Here I found a gentleman of truly regal aspect. His tie was a perfect dream of a tie, and he wore a frock coat so slim and long and black it made him look as though he were climbing out of a smokestack. Presenting the case as though it were a supposititious one purely, I said to him:

"Presuming now that one of your guests is in a bathtub and finds he has forgotten to lay in any towels beforehand - such a thing might possibly occur, you know - how does he go about summoning the man-servant or the valet with a view to getting some?"

"Oh, sir," he replied, "that's very simple. You noticed two pushbuttons in your bathroom, didn't you?"

"I did," I said, "and that's just the difficulty. One of them is for the maid and the other is for the waiter."

"Quite so, sir," he said, "quite so. Very well, then, sir: You ring for the waiter or the maid - or, if you should charnce to be in a hurry, for both of them; because, you see, one of them might charnce to be en - "

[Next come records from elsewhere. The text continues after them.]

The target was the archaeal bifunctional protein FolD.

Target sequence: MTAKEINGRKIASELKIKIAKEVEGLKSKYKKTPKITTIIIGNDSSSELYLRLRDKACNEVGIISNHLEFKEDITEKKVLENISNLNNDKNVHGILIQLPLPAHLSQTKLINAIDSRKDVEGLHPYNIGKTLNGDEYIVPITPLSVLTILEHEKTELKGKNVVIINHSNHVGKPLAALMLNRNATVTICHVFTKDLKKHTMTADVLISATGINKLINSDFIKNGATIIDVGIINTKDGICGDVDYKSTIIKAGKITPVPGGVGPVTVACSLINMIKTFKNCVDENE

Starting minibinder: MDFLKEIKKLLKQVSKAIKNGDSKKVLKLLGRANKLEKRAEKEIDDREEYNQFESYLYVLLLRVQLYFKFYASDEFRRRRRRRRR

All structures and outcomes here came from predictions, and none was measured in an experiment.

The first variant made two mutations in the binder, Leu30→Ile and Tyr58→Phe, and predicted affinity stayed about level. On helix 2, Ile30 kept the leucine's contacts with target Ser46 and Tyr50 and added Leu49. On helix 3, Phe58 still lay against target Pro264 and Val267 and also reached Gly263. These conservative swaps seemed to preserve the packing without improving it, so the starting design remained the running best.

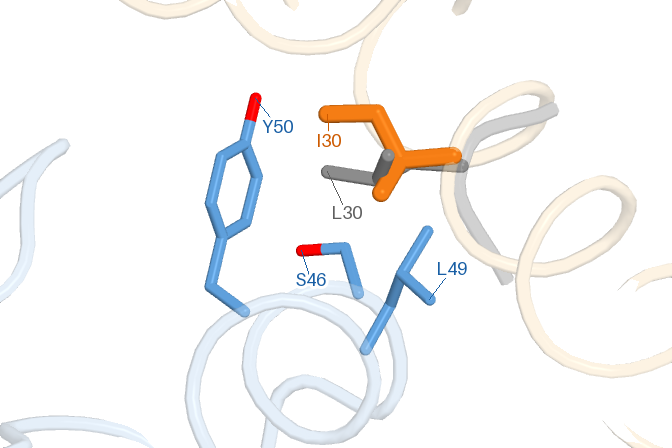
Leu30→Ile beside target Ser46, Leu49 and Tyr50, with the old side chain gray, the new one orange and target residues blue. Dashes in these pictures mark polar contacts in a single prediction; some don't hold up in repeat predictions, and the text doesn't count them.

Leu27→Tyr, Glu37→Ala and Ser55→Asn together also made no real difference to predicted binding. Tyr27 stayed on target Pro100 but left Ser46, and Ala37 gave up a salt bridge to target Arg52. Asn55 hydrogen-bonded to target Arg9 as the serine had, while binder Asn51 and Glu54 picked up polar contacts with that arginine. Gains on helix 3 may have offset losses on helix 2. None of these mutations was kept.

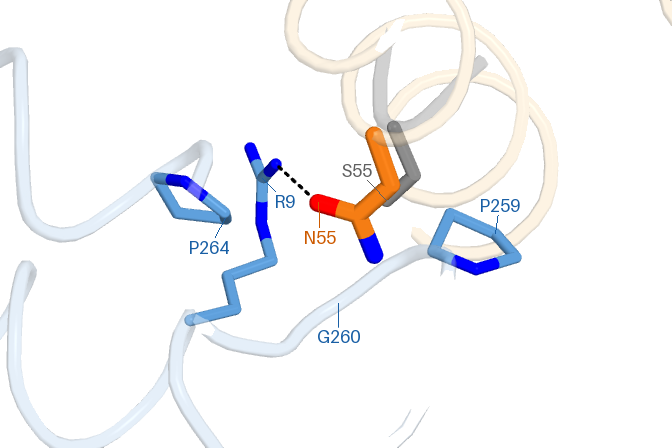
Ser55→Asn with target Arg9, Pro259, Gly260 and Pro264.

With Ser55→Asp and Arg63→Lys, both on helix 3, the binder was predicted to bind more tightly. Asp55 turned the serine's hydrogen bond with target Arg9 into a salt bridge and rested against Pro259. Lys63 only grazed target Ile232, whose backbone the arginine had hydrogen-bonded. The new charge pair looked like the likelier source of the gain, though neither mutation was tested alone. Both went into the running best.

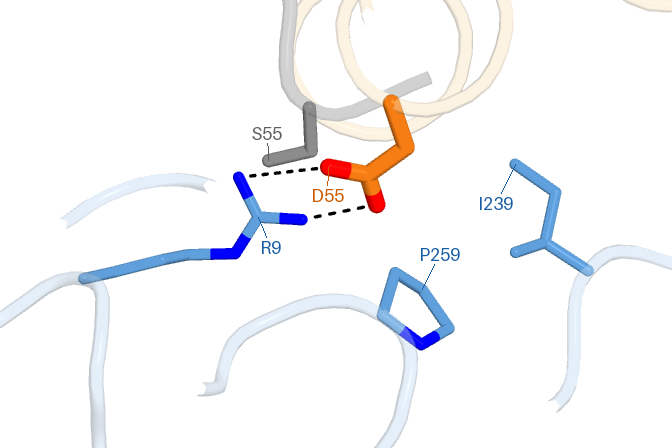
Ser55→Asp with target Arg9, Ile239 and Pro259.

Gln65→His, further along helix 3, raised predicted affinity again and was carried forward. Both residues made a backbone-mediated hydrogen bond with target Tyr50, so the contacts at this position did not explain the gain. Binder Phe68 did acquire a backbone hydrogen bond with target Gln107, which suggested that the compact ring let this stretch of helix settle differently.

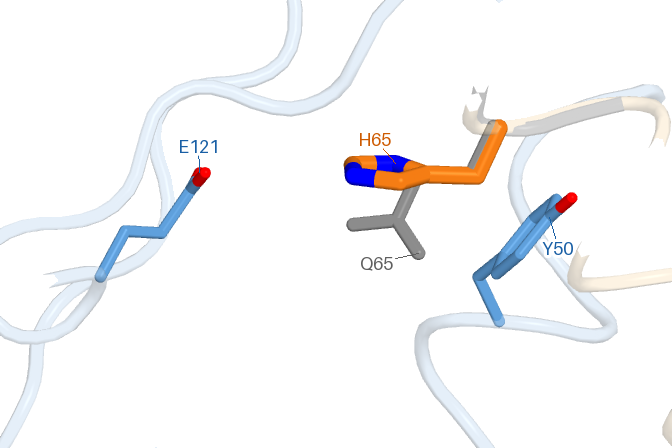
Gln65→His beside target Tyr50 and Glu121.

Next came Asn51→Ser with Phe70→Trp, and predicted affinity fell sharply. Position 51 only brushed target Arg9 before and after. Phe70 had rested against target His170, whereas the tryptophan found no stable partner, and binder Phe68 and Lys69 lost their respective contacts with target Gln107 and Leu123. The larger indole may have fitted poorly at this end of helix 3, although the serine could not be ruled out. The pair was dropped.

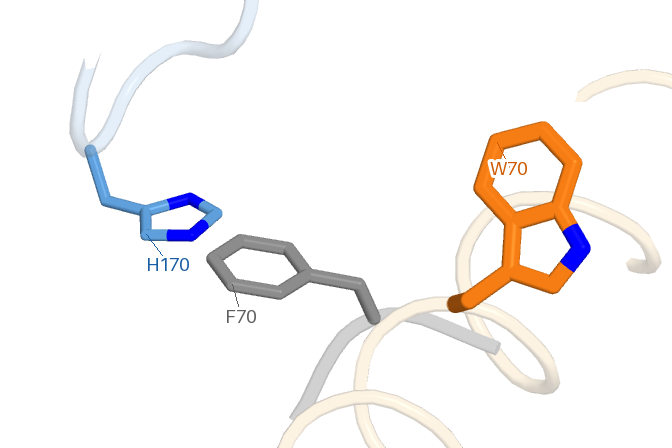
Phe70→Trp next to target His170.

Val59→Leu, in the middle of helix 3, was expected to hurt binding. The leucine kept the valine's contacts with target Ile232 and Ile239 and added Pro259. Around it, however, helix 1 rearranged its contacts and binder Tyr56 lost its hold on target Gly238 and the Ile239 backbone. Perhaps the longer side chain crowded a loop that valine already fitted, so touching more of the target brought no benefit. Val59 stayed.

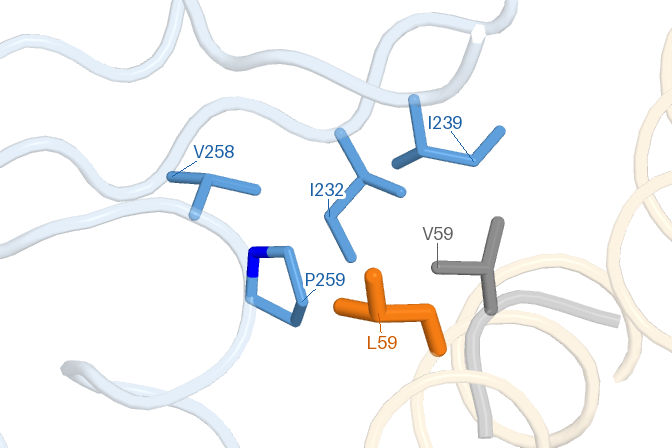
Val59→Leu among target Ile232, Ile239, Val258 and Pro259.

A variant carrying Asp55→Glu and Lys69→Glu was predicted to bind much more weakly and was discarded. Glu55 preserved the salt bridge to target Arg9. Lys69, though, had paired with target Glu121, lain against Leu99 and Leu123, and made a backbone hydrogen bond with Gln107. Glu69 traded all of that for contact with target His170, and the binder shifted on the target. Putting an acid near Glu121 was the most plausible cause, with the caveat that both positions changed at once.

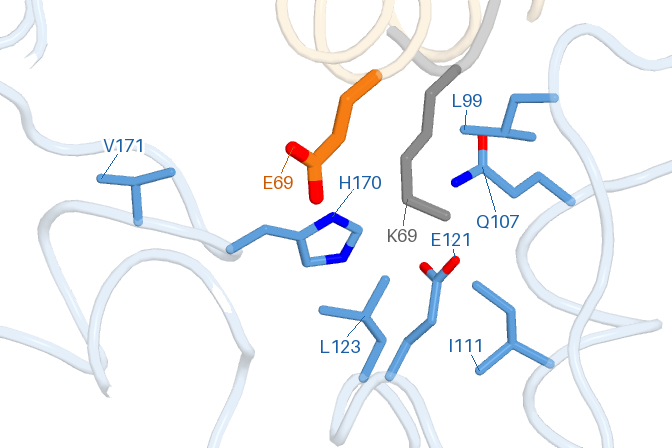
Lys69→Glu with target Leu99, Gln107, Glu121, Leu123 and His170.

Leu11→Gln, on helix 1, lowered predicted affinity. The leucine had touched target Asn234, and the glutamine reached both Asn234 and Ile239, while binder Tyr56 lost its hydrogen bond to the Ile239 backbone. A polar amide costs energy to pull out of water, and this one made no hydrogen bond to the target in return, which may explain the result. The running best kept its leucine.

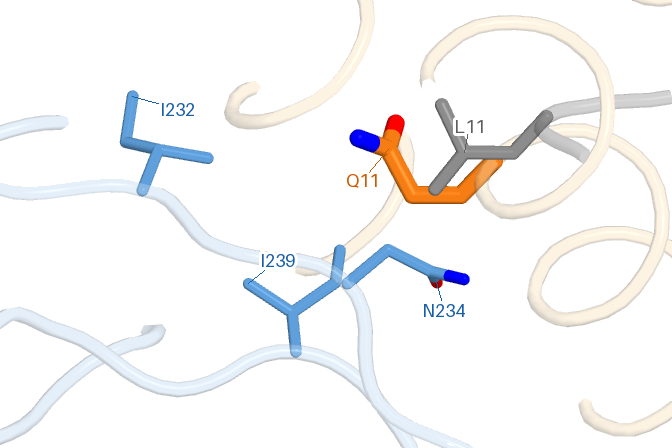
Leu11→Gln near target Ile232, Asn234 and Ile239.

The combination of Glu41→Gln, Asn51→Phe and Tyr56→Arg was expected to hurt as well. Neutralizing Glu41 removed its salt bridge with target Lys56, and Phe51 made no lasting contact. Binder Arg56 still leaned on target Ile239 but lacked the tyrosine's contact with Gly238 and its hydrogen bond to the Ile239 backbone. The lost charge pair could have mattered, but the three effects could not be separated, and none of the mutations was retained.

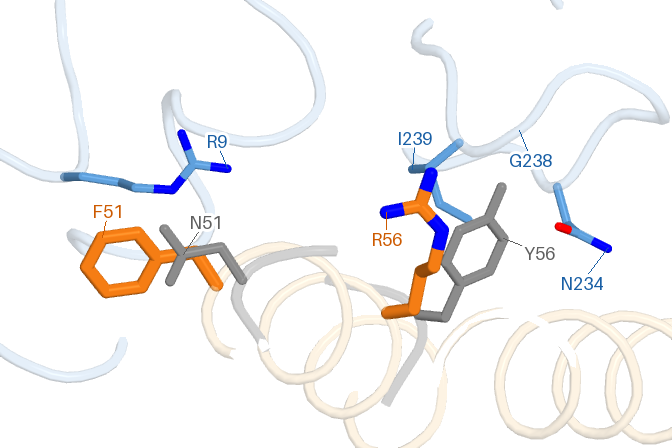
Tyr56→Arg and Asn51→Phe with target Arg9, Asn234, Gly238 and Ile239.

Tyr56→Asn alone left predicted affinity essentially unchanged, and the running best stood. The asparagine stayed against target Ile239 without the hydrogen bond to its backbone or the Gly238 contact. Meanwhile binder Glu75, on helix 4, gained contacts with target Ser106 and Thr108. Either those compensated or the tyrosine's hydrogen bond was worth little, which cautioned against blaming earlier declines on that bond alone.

"One moment," I said. "Let me make my position clear in this matter: This Lady Susanna - I do not know her last name, but you will doubtless recall the person I mean, because I saw several pictures of her yesterday in your national art gallery - this Lady Susanna may have enjoyed taking a bath with a lot of snoopy old elders lurking round in the background; but I am not so constituted. I was raised differently from that. With me, bathing has ever been a solitary pleasure. This may denote selfishness on my part; but such is my nature and I cannot alter it. All my folks feel about it as I do. We are a very peculiar family that way. When bathing we do not invite an audience. Nor do I want one. A crowd would only embarrass me. I merely desire a little privacy and, here and there, a towel."

"Ah, yes! Quite so, sir," he said; "but you do not understand me. As I said before, you ring for the waiter or the maid. When one of them comes you tell them to send you the manservant on your floor; and when he comes you tell him you require towels, and he goes to the linen cupboard and gets them and fetches them to you, sir. It's very simple, sir."

"But why," I persisted, "why do this thing by a relay system? I don't want any famishing gentleman in this place to go practically unmarmaladed at breakfast because I am using the waiter to conduct preliminary negotiations with a third party in regard to a bathtowel."

"But it is so very simple, sir," he repeated patiently.